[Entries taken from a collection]

####################

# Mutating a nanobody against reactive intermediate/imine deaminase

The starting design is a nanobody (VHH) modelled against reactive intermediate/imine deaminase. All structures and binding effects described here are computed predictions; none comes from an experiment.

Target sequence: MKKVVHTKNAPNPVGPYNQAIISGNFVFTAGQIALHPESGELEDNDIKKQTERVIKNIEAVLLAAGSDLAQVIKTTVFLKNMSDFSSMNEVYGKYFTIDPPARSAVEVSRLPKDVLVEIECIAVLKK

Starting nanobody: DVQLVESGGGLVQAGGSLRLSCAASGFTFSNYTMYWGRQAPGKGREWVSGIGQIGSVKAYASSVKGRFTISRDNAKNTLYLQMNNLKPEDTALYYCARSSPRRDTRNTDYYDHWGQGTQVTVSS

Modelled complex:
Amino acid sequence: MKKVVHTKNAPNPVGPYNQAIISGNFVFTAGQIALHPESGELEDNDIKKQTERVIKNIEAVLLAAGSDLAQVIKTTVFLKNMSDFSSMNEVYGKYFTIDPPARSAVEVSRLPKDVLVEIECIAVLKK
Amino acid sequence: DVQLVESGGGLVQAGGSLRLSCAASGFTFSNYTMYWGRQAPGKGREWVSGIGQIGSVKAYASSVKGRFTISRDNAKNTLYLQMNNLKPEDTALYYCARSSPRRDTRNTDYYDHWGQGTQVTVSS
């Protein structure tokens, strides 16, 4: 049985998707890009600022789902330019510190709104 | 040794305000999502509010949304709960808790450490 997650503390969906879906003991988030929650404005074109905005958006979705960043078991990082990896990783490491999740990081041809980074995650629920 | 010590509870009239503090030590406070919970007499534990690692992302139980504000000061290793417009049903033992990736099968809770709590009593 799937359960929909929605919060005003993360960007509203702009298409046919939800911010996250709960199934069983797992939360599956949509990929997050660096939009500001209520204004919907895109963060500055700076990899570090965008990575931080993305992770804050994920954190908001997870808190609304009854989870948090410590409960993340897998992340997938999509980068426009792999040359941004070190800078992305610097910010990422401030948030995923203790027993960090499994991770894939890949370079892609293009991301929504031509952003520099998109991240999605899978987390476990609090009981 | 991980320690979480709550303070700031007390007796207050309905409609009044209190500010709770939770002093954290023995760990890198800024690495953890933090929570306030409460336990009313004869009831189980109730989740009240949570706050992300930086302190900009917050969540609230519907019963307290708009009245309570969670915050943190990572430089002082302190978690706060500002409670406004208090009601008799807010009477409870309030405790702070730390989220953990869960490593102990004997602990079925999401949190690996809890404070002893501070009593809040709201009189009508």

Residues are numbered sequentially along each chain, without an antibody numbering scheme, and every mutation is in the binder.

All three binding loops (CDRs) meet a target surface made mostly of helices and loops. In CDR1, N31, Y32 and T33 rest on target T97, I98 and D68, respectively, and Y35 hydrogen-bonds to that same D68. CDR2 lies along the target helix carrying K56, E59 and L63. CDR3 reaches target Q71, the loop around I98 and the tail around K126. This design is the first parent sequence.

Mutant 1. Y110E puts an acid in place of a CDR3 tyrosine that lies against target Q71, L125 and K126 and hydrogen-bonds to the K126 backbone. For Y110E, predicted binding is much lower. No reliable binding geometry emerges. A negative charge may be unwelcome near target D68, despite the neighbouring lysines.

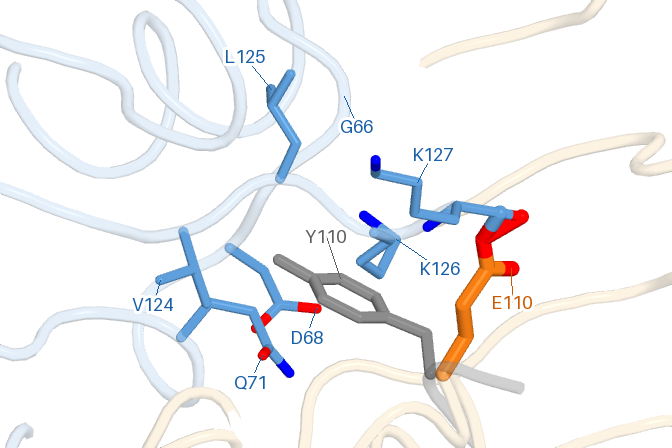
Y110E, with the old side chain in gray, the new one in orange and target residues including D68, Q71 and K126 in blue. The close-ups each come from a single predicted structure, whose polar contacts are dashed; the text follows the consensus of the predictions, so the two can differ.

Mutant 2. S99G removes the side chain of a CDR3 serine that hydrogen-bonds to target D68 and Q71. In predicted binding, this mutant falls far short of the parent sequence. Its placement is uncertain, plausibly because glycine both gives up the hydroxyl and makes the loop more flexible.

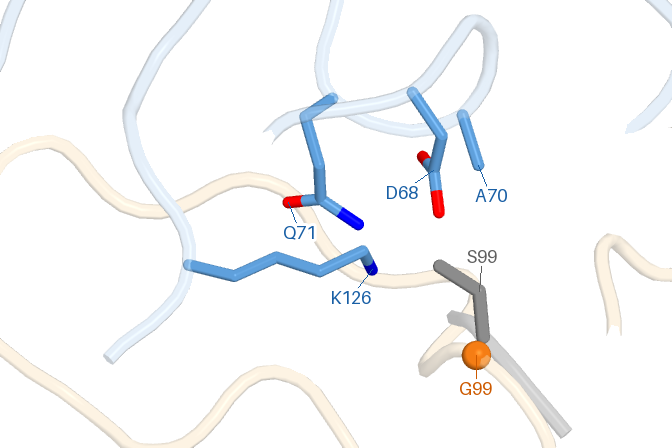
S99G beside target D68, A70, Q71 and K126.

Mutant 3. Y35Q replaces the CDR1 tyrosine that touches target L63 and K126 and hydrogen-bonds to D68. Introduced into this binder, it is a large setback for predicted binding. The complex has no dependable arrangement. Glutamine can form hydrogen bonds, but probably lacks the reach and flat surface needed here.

####################

Work required: Verbatim, write out the line containing "Y110E, with the" and all later lines through the end of the records, leaving every picture out.

Task output:
Y110E, with the old side chain in gray, the new one in orange and target residues including D68, Q71 and K126 in blue. The close-ups each come from a single predicted structure, whose polar contacts are dashed; the text follows the consensus of the predictions, so the two can differ.

Mutant 2. S99G removes the side chain of a CDR3 serine that hydrogen-bonds to target D68 and Q71. In predicted binding, this mutant falls far short of the parent sequence. Its placement is uncertain, plausibly because glycine both gives up the hydroxyl and makes the loop more flexible.

S99G beside target D68, A70, Q71 and K126.

Mutant 3. Y35Q replaces the CDR1 tyrosine that touches target L63 and K126 and hydrogen-bonds to D68. Introduced into this binder, it is a large setback for predicted binding. The complex has no dependable arrangement. Glutamine can form hydrogen bonds, but probably lacks the reach and flat surface needed here.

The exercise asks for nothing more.